▸ **ACTION ITEM**: Below are some records. Write out exactly their lines from the one with "VH F33Y with" through the one with "VH T54Y near", and leave the pictures behind.
########
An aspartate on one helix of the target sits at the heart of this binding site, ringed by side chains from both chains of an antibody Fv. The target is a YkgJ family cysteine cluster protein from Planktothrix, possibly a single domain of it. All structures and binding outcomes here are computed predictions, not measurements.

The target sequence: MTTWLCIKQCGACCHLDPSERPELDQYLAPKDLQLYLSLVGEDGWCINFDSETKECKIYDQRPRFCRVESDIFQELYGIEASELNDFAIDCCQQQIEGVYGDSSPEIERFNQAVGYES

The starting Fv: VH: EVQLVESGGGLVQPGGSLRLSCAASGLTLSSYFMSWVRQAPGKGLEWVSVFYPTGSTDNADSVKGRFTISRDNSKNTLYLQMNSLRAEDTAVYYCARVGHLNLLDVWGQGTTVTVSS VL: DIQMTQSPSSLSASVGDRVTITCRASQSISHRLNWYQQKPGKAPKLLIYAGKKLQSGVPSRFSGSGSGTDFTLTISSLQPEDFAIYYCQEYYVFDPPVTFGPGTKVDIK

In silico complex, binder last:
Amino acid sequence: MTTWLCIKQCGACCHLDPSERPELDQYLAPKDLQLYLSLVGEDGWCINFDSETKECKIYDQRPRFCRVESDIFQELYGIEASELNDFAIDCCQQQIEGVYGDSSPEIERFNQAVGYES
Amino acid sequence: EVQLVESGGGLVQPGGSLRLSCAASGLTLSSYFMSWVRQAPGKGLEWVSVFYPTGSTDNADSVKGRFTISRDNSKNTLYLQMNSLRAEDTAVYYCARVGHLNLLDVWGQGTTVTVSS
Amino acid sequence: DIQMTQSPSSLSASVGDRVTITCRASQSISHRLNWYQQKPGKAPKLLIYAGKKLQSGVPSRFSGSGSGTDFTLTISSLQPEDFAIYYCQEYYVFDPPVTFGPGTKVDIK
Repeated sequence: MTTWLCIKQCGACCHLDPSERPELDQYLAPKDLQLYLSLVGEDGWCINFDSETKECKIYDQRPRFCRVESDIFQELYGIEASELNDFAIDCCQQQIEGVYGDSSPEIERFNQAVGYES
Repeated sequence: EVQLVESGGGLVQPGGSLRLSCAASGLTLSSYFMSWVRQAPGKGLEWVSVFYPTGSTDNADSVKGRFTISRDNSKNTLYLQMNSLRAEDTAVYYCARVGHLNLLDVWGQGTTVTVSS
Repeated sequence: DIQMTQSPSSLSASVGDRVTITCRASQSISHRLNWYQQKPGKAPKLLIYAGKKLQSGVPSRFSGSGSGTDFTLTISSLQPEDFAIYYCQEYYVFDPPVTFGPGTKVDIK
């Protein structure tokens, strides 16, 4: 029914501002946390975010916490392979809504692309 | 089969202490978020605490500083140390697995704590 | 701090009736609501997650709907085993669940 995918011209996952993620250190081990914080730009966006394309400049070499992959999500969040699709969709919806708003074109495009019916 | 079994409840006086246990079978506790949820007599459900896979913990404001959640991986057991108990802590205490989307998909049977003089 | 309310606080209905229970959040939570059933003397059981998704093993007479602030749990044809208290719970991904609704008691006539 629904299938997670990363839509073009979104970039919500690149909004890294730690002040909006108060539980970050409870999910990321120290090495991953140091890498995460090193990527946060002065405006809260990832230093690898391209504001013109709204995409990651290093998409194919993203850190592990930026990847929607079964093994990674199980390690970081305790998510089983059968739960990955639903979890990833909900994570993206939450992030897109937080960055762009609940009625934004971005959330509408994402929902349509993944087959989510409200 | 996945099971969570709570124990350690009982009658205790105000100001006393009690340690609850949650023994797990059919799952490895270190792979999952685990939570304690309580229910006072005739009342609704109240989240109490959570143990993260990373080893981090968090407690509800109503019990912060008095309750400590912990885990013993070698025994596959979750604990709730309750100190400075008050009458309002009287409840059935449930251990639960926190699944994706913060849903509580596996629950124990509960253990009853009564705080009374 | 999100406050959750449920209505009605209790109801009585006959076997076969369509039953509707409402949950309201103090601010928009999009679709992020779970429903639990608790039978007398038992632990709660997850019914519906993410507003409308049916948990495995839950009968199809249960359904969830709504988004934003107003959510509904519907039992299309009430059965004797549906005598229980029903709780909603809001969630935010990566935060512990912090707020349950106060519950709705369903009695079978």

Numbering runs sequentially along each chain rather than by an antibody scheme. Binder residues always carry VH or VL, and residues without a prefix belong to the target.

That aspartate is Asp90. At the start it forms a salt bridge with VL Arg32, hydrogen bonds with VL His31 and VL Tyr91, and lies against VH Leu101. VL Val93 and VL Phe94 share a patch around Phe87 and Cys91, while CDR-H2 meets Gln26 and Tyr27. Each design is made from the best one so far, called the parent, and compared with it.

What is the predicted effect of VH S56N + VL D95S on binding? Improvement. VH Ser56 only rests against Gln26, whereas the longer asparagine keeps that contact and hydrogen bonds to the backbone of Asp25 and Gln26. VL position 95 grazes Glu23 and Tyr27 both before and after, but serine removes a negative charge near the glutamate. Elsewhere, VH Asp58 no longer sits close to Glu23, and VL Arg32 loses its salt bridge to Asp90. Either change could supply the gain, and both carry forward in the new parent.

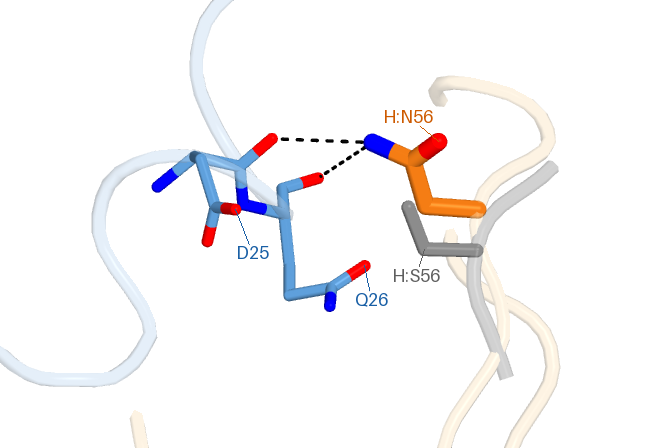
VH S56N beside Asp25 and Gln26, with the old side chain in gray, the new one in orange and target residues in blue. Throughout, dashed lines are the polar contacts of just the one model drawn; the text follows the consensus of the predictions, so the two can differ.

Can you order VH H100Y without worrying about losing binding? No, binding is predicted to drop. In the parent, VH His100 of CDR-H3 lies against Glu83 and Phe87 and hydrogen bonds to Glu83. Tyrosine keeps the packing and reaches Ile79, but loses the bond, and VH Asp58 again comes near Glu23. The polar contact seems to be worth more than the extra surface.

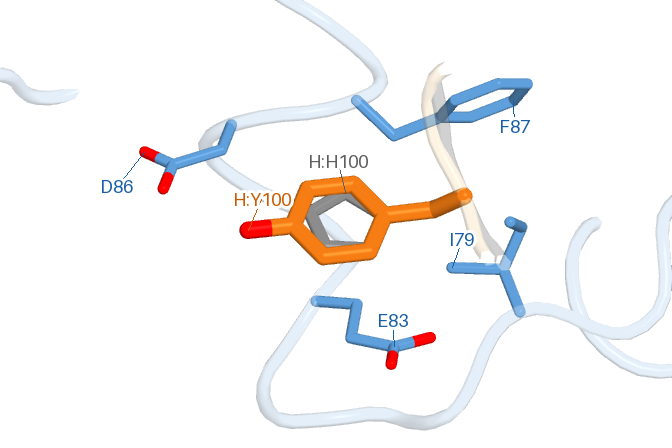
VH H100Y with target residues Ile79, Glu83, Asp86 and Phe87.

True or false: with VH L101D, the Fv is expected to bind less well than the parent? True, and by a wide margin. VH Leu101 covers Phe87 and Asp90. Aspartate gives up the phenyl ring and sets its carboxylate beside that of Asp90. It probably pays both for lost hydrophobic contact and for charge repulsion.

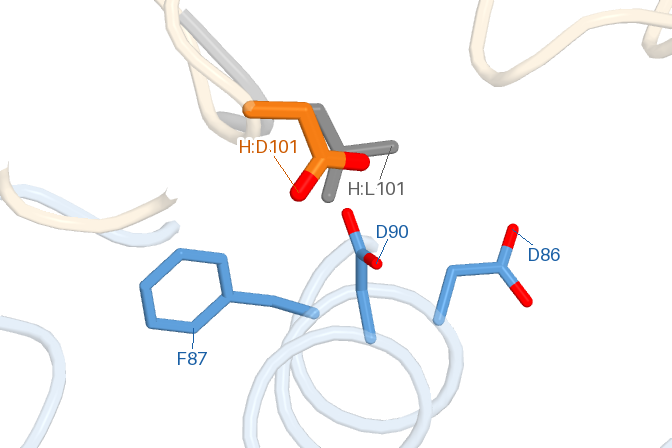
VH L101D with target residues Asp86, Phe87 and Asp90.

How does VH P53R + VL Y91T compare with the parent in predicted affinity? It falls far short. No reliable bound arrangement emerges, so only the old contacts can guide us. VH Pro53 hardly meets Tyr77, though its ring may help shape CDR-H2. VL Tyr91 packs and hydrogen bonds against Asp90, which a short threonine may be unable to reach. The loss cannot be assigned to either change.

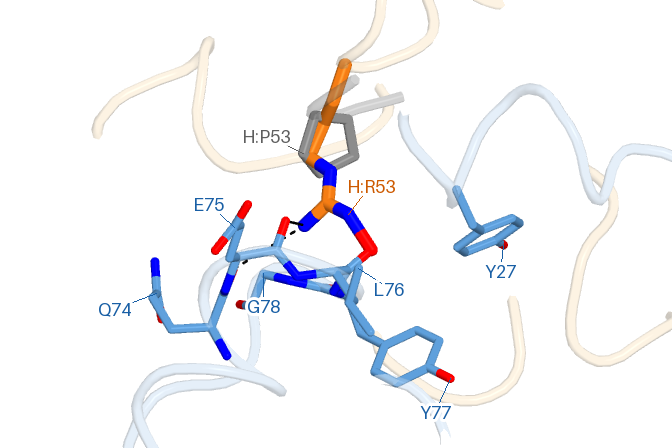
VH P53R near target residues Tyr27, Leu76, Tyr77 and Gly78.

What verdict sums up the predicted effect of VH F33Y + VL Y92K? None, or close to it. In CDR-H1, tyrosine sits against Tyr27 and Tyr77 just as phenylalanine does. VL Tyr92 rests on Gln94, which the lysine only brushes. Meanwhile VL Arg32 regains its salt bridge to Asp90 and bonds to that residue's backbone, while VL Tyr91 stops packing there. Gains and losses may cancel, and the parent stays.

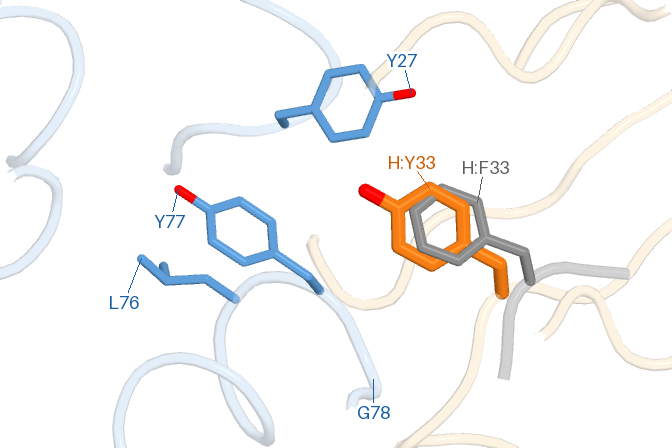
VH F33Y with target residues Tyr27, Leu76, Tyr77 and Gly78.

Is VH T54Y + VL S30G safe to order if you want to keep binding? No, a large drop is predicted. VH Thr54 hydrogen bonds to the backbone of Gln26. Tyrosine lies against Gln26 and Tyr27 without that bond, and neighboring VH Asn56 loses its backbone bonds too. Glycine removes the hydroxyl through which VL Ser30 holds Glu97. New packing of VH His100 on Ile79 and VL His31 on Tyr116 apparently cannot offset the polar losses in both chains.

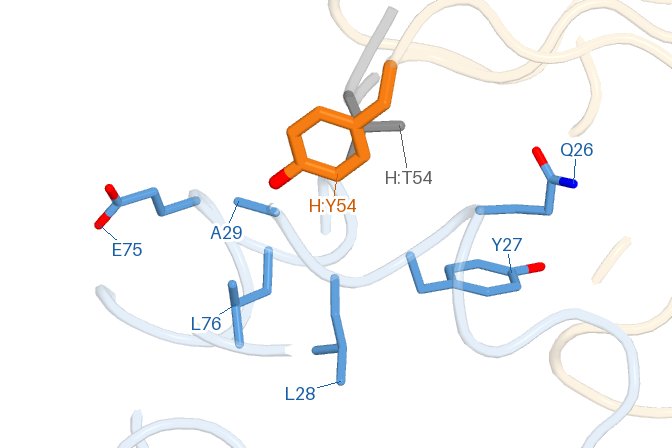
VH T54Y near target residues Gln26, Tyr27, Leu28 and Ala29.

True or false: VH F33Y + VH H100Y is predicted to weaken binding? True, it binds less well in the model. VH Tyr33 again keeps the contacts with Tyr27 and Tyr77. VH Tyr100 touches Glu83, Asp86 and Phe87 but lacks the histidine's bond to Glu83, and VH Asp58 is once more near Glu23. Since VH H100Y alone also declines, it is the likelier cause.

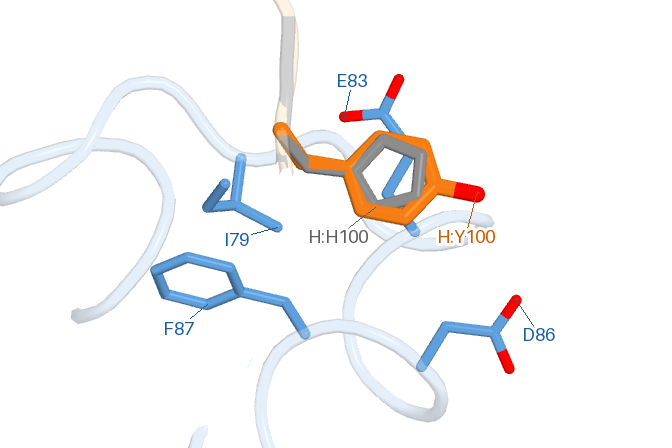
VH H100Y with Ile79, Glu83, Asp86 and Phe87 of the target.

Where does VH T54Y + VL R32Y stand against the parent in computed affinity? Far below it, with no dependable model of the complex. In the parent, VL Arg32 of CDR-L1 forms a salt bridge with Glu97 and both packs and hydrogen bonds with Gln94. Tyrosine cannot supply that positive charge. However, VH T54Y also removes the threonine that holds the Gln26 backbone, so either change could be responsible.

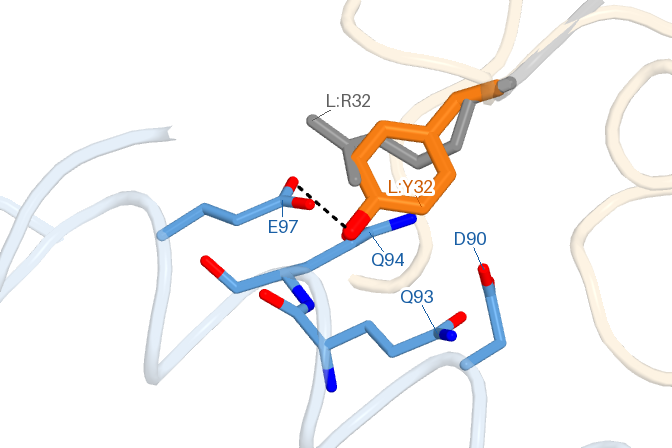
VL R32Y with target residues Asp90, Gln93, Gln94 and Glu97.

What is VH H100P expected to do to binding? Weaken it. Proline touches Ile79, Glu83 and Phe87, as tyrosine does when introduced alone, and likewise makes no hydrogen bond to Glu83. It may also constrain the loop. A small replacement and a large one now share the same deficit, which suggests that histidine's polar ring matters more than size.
########
▸ **ANSWER BELOW**:
VH F33Y with target residues Tyr27, Leu76, Tyr77 and Gly78.

Is VH T54Y + VL S30G safe to order if you want to keep binding? No, a large drop is predicted. VH Thr54 hydrogen bonds to the backbone of Gln26. Tyrosine lies against Gln26 and Tyr27 without that bond, and neighboring VH Asn56 loses its backbone bonds too. Glycine removes the hydroxyl through which VL Ser30 holds Glu97. New packing of VH His100 on Ile79 and VL His31 on Tyr116 apparently cannot offset the polar losses in both chains.

VH T54Y near target residues Gln26, Tyr27, Leu28 and Ala29.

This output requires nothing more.